Data shown
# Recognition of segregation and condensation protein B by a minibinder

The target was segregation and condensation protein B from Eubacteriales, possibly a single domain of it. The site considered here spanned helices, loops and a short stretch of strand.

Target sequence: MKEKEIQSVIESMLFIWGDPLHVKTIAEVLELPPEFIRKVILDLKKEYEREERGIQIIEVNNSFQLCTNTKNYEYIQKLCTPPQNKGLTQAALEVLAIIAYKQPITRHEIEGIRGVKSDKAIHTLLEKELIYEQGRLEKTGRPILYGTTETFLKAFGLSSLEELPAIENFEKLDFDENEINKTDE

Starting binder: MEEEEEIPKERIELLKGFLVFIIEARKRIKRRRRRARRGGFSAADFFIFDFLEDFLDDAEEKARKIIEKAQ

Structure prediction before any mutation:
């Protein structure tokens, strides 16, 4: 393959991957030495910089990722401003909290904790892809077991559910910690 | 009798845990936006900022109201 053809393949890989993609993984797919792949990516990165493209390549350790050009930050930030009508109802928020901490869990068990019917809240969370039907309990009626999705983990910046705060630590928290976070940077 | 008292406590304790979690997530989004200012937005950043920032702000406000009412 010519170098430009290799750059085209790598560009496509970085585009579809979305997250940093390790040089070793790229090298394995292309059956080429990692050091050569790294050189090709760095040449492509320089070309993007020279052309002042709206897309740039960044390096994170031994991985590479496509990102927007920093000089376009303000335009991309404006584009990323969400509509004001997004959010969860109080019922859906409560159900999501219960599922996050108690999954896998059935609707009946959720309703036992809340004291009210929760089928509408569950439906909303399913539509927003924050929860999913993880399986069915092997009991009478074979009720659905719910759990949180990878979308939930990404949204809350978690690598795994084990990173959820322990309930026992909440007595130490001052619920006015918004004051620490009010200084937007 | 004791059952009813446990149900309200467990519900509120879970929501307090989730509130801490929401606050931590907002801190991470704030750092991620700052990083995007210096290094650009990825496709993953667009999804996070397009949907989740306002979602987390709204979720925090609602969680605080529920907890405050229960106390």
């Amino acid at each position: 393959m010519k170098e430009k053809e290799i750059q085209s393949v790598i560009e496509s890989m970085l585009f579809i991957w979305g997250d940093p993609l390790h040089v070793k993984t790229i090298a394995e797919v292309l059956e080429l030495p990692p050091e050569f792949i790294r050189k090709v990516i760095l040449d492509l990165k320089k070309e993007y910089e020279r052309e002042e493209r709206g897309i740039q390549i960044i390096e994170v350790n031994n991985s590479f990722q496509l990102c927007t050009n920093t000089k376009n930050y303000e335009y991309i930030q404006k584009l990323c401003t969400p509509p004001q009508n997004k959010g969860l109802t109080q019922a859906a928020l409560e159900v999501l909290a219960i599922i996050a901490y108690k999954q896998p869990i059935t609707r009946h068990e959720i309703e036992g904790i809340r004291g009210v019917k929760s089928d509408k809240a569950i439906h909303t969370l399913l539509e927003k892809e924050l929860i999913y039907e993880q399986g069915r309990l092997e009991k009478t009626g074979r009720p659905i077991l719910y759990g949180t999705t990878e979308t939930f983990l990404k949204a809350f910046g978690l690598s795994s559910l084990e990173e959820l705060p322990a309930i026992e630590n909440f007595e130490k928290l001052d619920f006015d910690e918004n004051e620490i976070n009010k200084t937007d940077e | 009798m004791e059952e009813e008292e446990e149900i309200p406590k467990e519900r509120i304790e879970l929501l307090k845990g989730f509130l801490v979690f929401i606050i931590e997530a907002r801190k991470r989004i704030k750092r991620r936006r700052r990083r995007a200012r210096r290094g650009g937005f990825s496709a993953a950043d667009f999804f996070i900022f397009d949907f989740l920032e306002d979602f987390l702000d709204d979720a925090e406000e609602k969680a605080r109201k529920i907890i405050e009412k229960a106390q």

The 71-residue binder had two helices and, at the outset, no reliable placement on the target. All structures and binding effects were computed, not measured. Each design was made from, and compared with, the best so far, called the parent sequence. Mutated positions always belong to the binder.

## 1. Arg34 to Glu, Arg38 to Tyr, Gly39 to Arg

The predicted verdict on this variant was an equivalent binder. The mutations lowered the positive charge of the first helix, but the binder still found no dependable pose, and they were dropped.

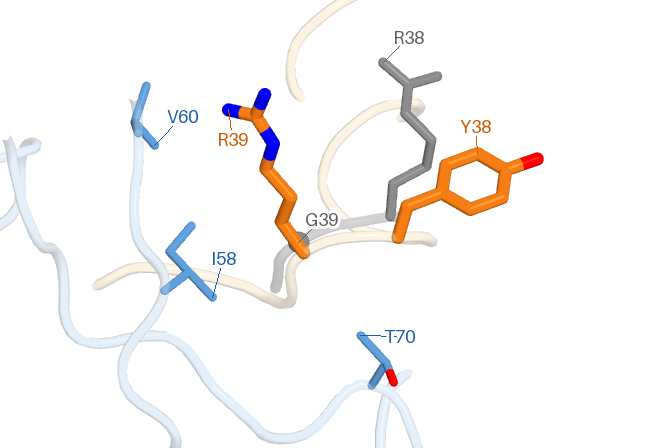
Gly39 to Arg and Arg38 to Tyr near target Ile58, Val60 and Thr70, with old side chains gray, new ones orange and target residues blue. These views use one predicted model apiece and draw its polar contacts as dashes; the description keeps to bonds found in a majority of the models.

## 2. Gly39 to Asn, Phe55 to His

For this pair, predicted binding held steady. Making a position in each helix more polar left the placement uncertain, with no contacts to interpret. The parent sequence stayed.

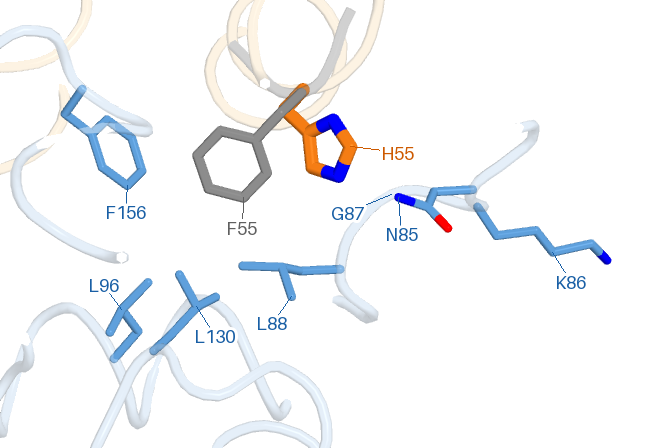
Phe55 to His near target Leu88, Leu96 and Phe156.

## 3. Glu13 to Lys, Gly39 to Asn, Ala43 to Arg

What you are asked to do
Give the records back exactly, with no pictures.

Expected output
# Recognition of segregation and condensation protein B by a minibinder

The target was segregation and condensation protein B from Eubacteriales, possibly a single domain of it. The site considered here spanned helices, loops and a short stretch of strand.

Target sequence: MKEKEIQSVIESMLFIWGDPLHVKTIAEVLELPPEFIRKVILDLKKEYEREERGIQIIEVNNSFQLCTNTKNYEYIQKLCTPPQNKGLTQAALEVLAIIAYKQPITRHEIEGIRGVKSDKAIHTLLEKELIYEQGRLEKTGRPILYGTTETFLKAFGLSSLEELPAIENFEKLDFDENEINKTDE

Starting binder: MEEEEEIPKERIELLKGFLVFIIEARKRIKRRRRRARRGGFSAADFFIFDFLEDFLDDAEEKARKIIEKAQ

Structure prediction before any mutation:
């Protein structure tokens, strides 16, 4: 393959991957030495910089990722401003909290904790892809077991559910910690 | 009798845990936006900022109201 053809393949890989993609993984797919792949990516990165493209390549350790050009930050930030009508109802928020901490869990068990019917809240969370039907309990009626999705983990910046705060630590928290976070940077 | 008292406590304790979690997530989004200012937005950043920032702000406000009412 010519170098430009290799750059085209790598560009496509970085585009579809979305997250940093390790040089070793790229090298394995292309059956080429990692050091050569790294050189090709760095040449492509320089070309993007020279052309002042709206897309740039960044390096994170031994991985590479496509990102927007920093000089376009303000335009991309404006584009990323969400509509004001997004959010969860109080019922859906409560159900999501219960599922996050108690999954896998059935609707009946959720309703036992809340004291009210929760089928509408569950439906909303399913539509927003924050929860999913993880399986069915092997009991009478074979009720659905719910759990949180990878979308939930990404949204809350978690690598795994084990990173959820322990309930026992909440007595130490001052619920006015918004004051620490009010200084937007 | 004791059952009813446990149900309200467990519900509120879970929501307090989730509130801490929401606050931590907002801190991470704030750092991620700052990083995007210096290094650009990825496709993953667009999804996070397009949907989740306002979602987390709204979720925090609602969680605080529920907890405050229960106390």
């Amino acid at each position: 393959m010519k170098e430009k053809e290799i750059q085209s393949v790598i560009e496509s890989m970085l585009f579809i991957w979305g997250d940093p993609l390790h040089v070793k993984t790229i090298a394995e797919v292309l059956e080429l030495p990692p050091e050569f792949i790294r050189k090709v990516i760095l040449d492509l990165k320089k070309e993007y910089e020279r052309e002042e493209r709206g897309i740039q390549i960044i390096e994170v350790n031994n991985s590479f990722q496509l990102c927007t050009n920093t000089k376009n930050y303000e335009y991309i930030q404006k584009l990323c401003t969400p509509p004001q009508n997004k959010g969860l109802t109080q019922a859906a928020l409560e159900v999501l909290a219960i599922i996050a901490y108690k999954q896998p869990i059935t609707r009946h068990e959720i309703e036992g904790i809340r004291g009210v019917k929760s089928d509408k809240a569950i439906h909303t969370l399913l539509e927003k892809e924050l929860i999913y039907e993880q399986g069915r309990l092997e009991k009478t009626g074979r009720p659905i077991l719910y759990g949180t999705t990878e979308t939930f983990l990404k949204a809350f910046g978690l690598s795994s559910l084990e990173e959820l705060p322990a309930i026992e630590n909440f007595e130490k928290l001052d619920f006015d910690e918004n004051e620490i976070n009010k200084t937007d940077e | 009798m004791e059952e009813e008292e446990e149900i309200p406590k467990e519900r509120i304790e879970l929501l307090k845990g989730f509130l801490v979690f929401i606050i931590e997530a907002r801190k991470r989004i704030k750092r991620r936006r700052r990083r995007a200012r210096r290094g650009g937005f990825s496709a993953a950043d667009f999804f996070i900022f397009d949907f989740l920032e306002d979602f987390l702000d709204d979720a925090e406000e609602k969680a605080r109201k529920i907890i405050e009412k229960a106390q």

The 71-residue binder had two helices and, at the outset, no reliable placement on the target. All structures and binding effects were computed, not measured. Each design was made from, and compared with, the best so far, called the parent sequence. Mutated positions always belong to the binder.

## 1. Arg34 to Glu, Arg38 to Tyr, Gly39 to Arg

The predicted verdict on this variant was an equivalent binder. The mutations lowered the positive charge of the first helix, but the binder still found no dependable pose, and they were dropped.

Gly39 to Arg and Arg38 to Tyr near target Ile58, Val60 and Thr70, with old side chains gray, new ones orange and target residues blue. These views use one predicted model apiece and draw its polar contacts as dashes; the description keeps to bonds found in a majority of the models.

## 2. Gly39 to Asn, Phe55 to His

For this pair, predicted binding held steady. Making a position in each helix more polar left the placement uncertain, with no contacts to interpret. The parent sequence stayed.

Phe55 to His near target Leu88, Leu96 and Phe156.

## 3. Glu13 to Lys, Gly39 to Asn, Ala43 to Arg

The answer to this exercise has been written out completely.